-------- Extracted information
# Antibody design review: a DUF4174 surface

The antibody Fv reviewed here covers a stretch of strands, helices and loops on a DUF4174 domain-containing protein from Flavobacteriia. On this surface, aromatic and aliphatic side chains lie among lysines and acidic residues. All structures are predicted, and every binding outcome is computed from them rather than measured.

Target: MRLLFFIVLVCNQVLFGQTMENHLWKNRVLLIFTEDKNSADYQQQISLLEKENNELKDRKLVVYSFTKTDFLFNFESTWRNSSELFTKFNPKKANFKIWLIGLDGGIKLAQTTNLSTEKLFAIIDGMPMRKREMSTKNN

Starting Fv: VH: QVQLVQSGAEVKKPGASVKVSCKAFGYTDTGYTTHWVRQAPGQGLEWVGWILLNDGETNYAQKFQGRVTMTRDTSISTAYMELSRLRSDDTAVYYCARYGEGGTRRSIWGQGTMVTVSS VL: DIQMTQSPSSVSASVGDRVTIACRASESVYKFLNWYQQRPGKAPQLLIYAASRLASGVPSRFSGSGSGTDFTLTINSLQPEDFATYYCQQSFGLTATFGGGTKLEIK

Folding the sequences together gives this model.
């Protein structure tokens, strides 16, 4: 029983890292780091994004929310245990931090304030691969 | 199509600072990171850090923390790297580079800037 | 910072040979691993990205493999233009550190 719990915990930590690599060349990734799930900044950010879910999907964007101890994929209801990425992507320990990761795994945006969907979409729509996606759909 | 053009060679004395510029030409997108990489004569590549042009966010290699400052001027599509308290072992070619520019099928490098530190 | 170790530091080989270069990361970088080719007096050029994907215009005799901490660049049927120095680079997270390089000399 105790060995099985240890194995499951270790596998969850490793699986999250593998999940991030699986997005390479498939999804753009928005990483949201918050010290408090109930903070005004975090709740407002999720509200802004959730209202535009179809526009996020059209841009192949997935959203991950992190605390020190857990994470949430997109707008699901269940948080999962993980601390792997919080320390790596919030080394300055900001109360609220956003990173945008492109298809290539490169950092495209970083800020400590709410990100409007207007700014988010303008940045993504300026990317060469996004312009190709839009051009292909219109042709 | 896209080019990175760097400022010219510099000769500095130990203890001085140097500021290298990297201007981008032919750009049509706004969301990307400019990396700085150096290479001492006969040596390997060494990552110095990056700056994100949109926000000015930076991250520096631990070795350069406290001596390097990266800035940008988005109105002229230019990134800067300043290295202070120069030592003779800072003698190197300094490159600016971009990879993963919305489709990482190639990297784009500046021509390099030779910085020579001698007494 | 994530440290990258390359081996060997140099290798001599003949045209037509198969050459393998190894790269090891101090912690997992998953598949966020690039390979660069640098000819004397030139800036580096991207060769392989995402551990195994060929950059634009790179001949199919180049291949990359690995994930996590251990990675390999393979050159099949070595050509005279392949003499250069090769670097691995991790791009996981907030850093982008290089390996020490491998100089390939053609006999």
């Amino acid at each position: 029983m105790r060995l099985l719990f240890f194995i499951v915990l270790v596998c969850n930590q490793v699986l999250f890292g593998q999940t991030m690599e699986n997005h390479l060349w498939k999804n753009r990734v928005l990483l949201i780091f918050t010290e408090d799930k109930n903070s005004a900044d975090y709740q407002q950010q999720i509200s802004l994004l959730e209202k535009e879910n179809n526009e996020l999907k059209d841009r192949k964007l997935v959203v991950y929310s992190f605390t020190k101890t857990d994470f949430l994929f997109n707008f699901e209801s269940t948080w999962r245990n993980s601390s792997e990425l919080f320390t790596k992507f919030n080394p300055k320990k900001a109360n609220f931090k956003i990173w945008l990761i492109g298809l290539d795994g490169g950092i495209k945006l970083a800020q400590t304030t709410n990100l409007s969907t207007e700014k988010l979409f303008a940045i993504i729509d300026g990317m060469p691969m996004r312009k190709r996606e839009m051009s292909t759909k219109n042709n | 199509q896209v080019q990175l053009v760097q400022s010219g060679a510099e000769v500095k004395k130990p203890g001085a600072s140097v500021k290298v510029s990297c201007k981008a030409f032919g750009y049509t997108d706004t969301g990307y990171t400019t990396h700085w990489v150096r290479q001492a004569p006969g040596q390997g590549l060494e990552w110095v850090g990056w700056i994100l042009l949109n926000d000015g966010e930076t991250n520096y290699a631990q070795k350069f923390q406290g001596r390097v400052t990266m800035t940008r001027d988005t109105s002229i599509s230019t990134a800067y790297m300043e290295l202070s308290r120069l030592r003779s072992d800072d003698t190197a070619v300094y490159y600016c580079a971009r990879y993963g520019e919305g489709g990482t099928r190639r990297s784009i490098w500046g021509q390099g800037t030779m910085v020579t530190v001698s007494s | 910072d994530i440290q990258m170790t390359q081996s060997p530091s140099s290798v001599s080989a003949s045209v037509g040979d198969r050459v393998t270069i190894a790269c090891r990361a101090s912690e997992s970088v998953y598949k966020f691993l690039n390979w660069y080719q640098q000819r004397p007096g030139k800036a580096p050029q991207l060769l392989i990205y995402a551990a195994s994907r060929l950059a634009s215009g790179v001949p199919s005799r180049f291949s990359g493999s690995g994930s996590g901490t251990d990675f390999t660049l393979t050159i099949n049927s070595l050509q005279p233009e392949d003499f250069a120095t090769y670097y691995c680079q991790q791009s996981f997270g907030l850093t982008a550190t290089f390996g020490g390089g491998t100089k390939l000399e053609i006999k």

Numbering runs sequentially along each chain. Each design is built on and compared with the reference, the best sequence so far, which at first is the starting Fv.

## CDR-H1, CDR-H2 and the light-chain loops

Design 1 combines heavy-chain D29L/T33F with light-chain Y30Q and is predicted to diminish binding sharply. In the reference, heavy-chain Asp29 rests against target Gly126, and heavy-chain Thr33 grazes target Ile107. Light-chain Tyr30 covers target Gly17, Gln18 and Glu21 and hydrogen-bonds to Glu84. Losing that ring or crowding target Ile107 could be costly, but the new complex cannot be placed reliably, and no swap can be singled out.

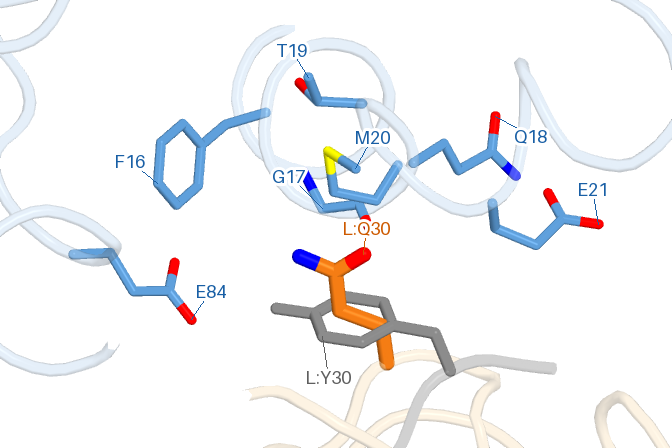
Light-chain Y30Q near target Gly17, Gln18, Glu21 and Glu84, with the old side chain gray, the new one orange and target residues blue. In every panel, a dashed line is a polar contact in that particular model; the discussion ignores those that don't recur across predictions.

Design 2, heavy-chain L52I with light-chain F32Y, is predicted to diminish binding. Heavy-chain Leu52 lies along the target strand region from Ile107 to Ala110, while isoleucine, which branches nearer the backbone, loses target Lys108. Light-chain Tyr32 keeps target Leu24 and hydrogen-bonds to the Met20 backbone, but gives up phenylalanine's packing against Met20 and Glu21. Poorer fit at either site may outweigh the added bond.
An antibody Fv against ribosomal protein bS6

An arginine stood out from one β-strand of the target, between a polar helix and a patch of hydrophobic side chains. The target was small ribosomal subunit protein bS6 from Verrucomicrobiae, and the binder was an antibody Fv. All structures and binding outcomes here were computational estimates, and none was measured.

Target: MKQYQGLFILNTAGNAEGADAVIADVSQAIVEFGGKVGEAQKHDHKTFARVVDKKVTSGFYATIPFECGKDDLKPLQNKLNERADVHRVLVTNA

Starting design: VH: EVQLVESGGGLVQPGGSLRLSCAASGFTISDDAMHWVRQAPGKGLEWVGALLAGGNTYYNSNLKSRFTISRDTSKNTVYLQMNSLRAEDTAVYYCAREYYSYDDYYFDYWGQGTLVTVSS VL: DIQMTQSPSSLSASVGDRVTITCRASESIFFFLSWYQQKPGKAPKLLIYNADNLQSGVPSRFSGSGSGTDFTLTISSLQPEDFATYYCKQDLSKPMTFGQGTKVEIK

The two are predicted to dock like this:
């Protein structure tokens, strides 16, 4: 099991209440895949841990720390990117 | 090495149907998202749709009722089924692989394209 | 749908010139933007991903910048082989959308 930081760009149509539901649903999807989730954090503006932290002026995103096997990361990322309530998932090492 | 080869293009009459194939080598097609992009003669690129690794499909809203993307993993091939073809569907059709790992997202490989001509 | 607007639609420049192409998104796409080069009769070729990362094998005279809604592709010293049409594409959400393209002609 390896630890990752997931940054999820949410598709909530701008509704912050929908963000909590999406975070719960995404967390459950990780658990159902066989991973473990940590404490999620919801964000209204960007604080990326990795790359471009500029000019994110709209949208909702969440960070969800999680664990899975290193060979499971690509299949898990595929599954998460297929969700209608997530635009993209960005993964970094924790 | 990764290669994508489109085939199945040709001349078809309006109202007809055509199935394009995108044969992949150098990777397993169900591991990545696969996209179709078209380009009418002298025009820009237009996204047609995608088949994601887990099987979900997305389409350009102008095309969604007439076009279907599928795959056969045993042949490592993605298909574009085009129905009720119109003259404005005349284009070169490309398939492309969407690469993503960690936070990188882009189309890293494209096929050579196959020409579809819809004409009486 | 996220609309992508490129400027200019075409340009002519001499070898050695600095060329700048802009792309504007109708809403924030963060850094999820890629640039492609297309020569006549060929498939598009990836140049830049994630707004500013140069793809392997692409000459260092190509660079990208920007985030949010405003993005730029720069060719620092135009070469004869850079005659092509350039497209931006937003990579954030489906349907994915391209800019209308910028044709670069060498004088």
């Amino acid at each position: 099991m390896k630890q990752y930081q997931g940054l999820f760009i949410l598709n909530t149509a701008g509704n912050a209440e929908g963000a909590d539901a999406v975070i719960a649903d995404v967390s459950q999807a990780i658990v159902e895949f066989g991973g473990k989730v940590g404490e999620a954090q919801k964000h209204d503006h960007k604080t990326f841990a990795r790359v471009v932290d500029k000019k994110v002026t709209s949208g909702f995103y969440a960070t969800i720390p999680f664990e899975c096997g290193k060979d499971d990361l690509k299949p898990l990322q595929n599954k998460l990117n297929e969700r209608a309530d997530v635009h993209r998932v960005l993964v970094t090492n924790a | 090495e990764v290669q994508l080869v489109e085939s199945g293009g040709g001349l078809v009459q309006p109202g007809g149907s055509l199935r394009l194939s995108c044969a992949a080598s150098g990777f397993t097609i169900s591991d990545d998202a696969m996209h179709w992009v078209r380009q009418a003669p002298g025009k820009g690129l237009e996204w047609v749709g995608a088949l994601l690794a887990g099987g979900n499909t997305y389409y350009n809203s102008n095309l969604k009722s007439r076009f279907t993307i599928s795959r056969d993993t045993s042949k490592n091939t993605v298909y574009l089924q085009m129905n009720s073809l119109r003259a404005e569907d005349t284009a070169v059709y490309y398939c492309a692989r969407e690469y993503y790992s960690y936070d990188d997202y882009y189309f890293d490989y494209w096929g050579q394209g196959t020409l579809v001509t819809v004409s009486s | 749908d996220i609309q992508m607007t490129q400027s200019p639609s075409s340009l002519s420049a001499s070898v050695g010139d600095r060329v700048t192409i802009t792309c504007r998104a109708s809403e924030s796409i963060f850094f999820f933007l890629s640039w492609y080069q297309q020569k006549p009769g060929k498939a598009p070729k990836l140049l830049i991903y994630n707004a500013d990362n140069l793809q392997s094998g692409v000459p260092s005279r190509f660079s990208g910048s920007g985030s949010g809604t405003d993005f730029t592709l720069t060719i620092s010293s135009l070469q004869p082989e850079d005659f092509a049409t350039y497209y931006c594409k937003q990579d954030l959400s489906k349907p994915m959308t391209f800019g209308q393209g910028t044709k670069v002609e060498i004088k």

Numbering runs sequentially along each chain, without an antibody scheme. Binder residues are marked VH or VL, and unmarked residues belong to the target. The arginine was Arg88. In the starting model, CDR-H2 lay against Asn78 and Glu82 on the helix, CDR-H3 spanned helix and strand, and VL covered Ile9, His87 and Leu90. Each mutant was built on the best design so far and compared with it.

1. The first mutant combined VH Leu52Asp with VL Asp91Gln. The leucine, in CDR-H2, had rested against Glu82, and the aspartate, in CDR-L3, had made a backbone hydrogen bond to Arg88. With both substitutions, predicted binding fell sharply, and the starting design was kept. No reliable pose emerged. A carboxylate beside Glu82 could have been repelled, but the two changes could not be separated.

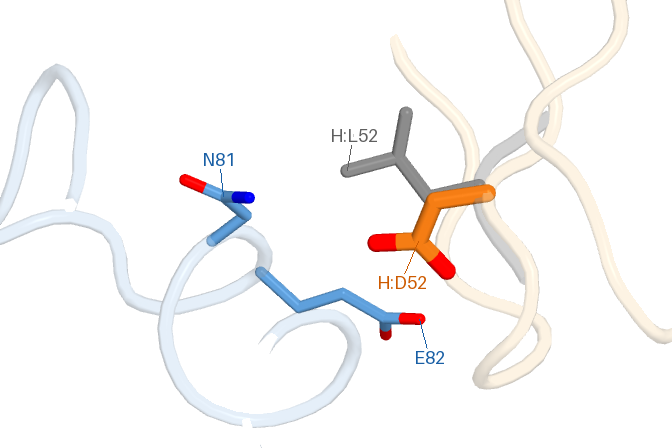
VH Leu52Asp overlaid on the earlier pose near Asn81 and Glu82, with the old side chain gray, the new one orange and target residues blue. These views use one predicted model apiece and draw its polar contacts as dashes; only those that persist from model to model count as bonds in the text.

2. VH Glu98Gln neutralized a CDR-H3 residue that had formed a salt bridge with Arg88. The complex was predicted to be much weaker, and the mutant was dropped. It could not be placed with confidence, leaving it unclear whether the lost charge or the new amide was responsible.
----------------
Your goal ::
Your task for the entries above: copy exactly the span starting with the line with "Numbering runs sequentially along each chain." and going on through the line with "Design 1 combines", both lines included, and nothing else.

Task answer ::
Numbering runs sequentially along each chain. Each design is built on and compared with the reference, the best sequence so far, which at first is the starting Fv.

## CDR-H1, CDR-H2 and the light-chain loops

Design 1 combines heavy-chain D29L/T33F with light-chain Y30Q and is predicted to diminish binding sharply. In the reference, heavy-chain Asp29 rests against target Gly126, and heavy-chain Thr33 grazes target Ile107. Light-chain Tyr30 covers target Gly17, Gln18 and Glu21 and hydrogen-bonds to Glu84. Losing that ring or crowding target Ile107 could be costly, but the new complex cannot be placed reliably, and no swap can be singled out.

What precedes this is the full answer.